16.8.2 Vinter v United Kingdom 34 BHRC 605 (ECtHR)
Key Facts
In Vinter, the applicants successfully challenged the ‘whole life tariffs’ which were their punishments for extremely serious crimes, including murder. It was held by the European Court of Human Rights that a ‘whole life tariff’ of imprisonment, which meant a prisoner could only be released by the order of the Home Secretary, and then on compassionate grounds, was unlawful; it was tantamount to inhuman or degrading treatment, since there was no guarantee at any point in the future of a review of the appropriateness of the imprisonment of an individual, thus engaging Article 3 ECHR.
Key Law
It should be an important premise in the criminal justice system of a Council of Europe Member State, such as the United Kingdom, that however horrendous or outrageous a crime committed by an individual, the function of the imprisonment of that person should also be rehabilitation as well as punishment, or the safeguarding of the public. An automatic review of the imprisonment of a purported ‘lifer’ ensured that there was some prospect of release; and enough reason to warrant their personal engagement with a programme of ‘rehabilitation work’ while in prison.

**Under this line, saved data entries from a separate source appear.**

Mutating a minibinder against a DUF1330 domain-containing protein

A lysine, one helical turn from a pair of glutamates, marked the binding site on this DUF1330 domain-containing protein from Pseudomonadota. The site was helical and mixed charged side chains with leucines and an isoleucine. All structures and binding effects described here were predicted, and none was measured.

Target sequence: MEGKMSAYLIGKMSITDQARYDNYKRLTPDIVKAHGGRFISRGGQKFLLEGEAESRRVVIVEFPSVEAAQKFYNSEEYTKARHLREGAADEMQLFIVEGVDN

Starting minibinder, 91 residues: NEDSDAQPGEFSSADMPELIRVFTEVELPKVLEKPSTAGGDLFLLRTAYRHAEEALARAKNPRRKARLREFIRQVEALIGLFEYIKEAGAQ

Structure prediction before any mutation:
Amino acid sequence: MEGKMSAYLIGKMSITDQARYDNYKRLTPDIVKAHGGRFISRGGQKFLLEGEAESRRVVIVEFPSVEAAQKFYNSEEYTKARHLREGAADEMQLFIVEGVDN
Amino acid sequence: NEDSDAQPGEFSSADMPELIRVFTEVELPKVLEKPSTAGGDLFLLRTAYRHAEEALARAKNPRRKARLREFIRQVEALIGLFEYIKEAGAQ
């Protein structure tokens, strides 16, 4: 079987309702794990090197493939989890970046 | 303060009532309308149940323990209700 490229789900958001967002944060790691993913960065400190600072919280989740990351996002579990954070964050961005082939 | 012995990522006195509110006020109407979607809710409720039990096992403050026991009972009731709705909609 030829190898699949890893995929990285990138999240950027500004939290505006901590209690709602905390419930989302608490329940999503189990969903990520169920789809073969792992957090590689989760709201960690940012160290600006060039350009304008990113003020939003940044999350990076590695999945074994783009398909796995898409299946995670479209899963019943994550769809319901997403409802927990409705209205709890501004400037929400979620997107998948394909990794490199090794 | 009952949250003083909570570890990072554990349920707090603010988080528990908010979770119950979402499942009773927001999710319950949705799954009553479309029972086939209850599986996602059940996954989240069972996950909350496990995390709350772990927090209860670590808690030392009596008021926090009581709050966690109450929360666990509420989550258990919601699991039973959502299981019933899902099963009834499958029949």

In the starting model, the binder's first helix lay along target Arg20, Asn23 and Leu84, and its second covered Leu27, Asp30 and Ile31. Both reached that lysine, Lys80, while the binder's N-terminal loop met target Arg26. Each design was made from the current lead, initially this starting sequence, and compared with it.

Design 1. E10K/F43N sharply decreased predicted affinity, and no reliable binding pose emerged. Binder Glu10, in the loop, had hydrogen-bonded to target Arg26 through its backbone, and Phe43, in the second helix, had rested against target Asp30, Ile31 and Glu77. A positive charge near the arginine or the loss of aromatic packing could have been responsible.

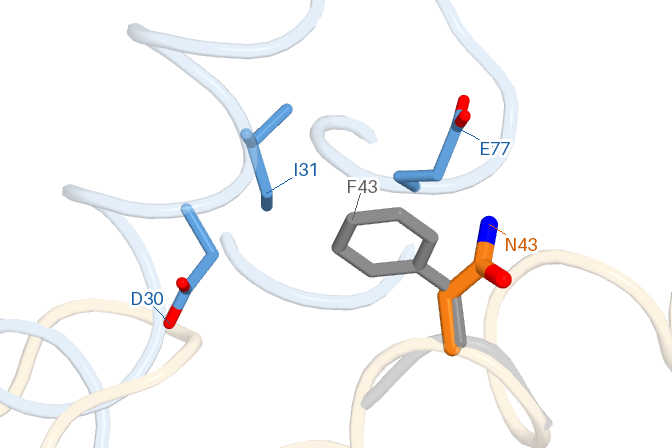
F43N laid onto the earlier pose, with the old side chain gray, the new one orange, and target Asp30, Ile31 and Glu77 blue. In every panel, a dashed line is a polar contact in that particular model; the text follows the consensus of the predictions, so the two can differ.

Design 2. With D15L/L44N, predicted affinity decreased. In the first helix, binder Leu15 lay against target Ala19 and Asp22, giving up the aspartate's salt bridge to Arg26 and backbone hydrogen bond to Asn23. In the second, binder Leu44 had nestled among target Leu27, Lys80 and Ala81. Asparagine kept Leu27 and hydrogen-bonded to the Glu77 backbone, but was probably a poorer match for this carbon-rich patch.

16.8.3 H and B v United Kingdom (2013) 57 EHRR 17 (ECtHR)
Key Facts
H and B were failed asylum seekers, originally living in Afghanistan, who had worked for the US and UN administrations in their home country, and so were, they felt, targets for Taliban or anti-Western extremists if they were to be returned by the UK Government to Afghanistan. In this case, the European Court of Human Rights dismissed their claim that their forcible return to Afghanistan by the UK Government would constitute a breach of their Article 3 ECHR rights.
Key Law
It was determined by the European Court of Human Rights in this case that it was for the claimants in such circumstances to establish that there was no ability on their part to avoid persecution upon their return, and that there were substantial grounds to believe that they would be subject to torture, or inhuman or degrading treatment upon their return to Afghanistan; which H and B failed to do. Cases such as that of H and B will often be decided on the very specific evidence of risk in that particular case.
16.9 Article 5 ECHR
16.9.1 Article 5 ECHR protects the right to liberty and security of the person – and is ‘engaged’ or affected, in many different sorts of contexts where an individual is bodily or spatially controlled or restrained. In P v Cheshire West (2014), discussed in this chapter, above, the UK Supreme Court drew on a great deal of case law from the European Court of Human Rights to determine that the first issue in examining whether there had been an infringement of Article 5 ECHR is to establish the degree to which a person’s liberty was actually limited or restricted, even if this was done in their best interests, in the context concerned.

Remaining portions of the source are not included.